The stock's momentum into the print is striking. Shares climbed 5.4% on Thursday alone and are up nearly 9% on the week, pulling the price to $93.48 — within striking distance of the $93–$104 range where the most recent analyst notes cluster. That recovery sharpens the contrast with the dominant direction of Wall Street activity, which has been trimming targets rather than raising them. UBS lowered its target to $104 in mid-April while holding Neutral; Wells Fargo cut to $89 with an Equal-Weight rating; and JP Morgan, the most constructive of the three, pulled its Overweight target down from $122 to $115 in March. The consensus mean sits at $114 — a roughly 22% premium to the current price — but the direction of travel on individual targets tells a more cautious story than that gap implies. No major firm has upgraded or lifted a target in the weeks immediately before this print.
The bull case rests on audience momentum. Formula One TV ratings are reportedly up 10% year-over-year, with 7 out of 12 races hitting record viewership numbers and the US market particularly strong. That kind of top-of-funnel engagement supports the revenue assumptions that drive a bullish read of the company's media rights trajectory. Bears, however, are focused on execution risk in MotoGP — where the earnings multiple has already been trimmed — and structural uncertainties around the 100-Year Agreement's termination, which introduces legal and operational unpredictability. The valuation also gives pause: the stock now trades near 50x trailing earnings and 20.6x EV/EBITDA, multiples that have expanded modestly over the month but leave little margin for a disappointing print.
Short interest and the lending market offer almost no signal here.

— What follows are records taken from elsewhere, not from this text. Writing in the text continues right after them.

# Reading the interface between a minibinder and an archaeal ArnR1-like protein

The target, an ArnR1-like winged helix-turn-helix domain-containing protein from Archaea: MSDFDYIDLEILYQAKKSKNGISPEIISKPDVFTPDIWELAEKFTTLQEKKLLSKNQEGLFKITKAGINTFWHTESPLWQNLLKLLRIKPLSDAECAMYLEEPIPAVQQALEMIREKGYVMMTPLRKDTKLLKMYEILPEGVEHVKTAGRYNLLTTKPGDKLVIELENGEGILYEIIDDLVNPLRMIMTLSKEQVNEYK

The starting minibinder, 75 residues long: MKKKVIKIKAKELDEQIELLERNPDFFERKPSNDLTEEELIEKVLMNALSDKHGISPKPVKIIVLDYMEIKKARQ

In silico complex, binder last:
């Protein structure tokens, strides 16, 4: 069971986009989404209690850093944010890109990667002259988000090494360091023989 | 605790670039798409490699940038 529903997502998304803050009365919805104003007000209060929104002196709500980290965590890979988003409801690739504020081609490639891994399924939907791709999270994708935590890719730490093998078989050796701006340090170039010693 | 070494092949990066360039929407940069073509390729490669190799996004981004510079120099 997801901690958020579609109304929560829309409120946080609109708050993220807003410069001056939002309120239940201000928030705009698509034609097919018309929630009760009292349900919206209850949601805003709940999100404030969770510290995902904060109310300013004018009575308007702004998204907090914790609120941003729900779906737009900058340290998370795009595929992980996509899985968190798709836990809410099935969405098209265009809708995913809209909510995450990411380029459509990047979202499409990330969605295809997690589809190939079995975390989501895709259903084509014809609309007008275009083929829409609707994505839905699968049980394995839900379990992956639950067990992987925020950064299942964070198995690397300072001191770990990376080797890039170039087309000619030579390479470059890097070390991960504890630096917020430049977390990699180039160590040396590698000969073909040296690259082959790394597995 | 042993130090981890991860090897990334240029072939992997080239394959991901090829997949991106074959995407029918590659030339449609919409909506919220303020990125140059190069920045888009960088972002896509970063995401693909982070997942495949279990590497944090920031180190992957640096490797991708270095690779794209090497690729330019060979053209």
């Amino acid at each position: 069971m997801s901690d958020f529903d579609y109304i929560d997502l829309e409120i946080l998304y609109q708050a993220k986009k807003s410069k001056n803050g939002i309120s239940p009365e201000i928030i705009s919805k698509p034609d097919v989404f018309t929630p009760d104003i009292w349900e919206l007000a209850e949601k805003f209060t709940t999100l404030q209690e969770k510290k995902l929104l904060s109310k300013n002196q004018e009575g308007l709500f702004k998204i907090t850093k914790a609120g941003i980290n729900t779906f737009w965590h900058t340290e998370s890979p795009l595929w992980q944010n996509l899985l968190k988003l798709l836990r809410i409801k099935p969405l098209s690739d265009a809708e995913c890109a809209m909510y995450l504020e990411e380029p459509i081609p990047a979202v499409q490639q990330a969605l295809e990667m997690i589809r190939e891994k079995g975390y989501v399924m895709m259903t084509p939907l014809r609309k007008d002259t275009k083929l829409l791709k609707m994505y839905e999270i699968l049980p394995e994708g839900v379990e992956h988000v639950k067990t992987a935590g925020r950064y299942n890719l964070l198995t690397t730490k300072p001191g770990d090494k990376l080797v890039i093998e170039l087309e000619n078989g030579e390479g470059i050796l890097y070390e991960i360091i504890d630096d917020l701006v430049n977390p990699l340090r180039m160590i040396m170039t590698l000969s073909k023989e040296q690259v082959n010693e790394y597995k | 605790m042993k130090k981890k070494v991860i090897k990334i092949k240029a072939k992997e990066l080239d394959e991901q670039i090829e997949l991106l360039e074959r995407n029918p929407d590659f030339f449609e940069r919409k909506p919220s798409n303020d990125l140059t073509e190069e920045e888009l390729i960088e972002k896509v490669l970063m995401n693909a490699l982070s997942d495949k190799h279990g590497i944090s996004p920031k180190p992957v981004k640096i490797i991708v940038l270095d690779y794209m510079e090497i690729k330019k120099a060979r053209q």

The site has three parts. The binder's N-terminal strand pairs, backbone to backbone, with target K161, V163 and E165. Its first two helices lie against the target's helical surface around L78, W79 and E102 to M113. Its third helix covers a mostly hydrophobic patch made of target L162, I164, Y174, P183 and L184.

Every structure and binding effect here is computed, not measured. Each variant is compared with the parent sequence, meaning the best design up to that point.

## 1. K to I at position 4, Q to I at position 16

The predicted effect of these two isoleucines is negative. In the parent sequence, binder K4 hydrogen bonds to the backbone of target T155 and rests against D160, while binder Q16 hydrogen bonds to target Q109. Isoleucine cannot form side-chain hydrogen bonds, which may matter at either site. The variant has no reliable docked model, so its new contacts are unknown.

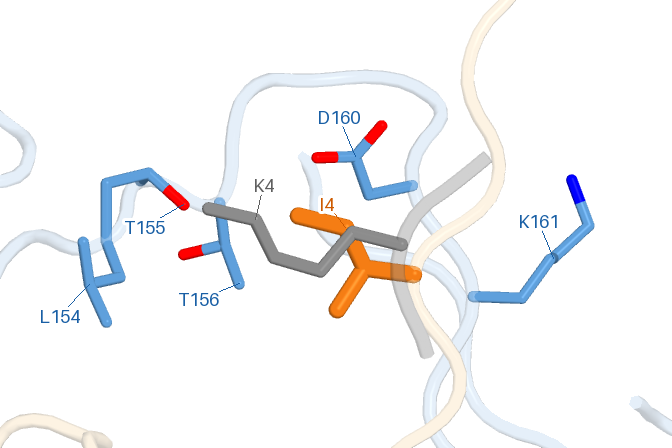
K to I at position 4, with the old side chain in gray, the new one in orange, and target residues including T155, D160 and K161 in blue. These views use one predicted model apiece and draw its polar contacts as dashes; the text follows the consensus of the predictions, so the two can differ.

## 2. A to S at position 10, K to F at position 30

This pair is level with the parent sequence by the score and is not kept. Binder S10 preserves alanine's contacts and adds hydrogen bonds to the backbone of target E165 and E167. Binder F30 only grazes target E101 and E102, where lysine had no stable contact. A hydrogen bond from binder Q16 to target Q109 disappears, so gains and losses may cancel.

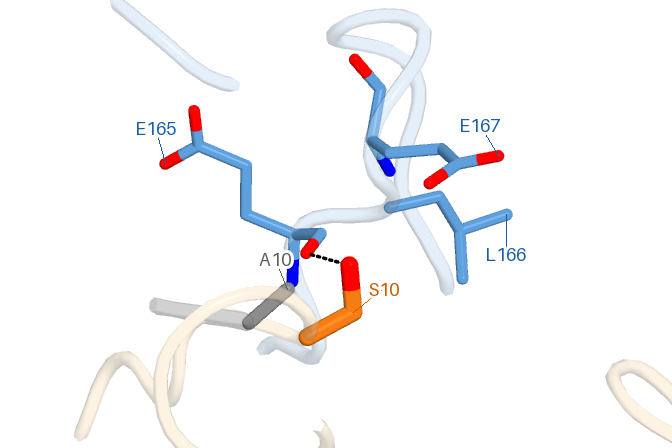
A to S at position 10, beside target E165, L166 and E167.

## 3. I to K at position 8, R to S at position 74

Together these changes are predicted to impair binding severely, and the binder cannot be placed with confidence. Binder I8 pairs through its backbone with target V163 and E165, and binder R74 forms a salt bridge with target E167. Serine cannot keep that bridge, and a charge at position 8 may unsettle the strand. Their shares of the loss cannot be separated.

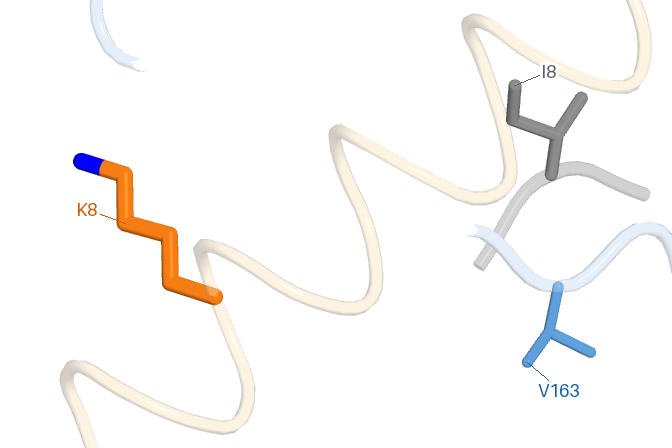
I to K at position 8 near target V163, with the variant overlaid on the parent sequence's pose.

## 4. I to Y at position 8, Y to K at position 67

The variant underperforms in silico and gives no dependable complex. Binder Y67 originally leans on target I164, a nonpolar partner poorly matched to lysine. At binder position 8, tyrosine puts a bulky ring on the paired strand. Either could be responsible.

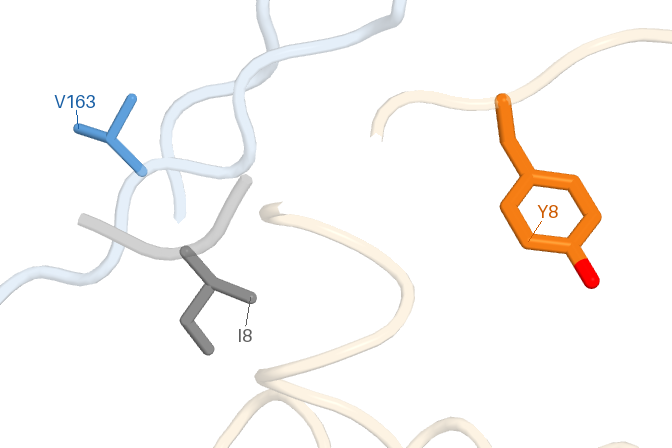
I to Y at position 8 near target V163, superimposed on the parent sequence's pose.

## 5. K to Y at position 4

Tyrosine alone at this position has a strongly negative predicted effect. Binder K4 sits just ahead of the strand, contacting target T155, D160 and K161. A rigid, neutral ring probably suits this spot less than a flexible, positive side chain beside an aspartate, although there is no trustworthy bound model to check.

At 3.76% of free float, shorts are present but not aggressive, and borrowing costs have eased sharply — down roughly 31% over the past month to just 0.48% APR. The availability backdrop is also loose, with the borrow market nowhere near strained. Options positioning has edged more defensive — the put/call ratio has climbed to 0.67, near its 52-week high of 0.68, but the z-score of 0.94 means the shift is notable rather than extreme. Together, the positioning picture looks cautious rather than crowded: the stock has run hard into the print, the Street has been shaving targets, but neither short sellers nor options traders are betting heavily on a reversal.
The May 11 print will test whether Formula One's record viewership is translating into the kind of revenue and EBITDA growth that can hold the stock at a near-50x multiple after a 9% weekly surge.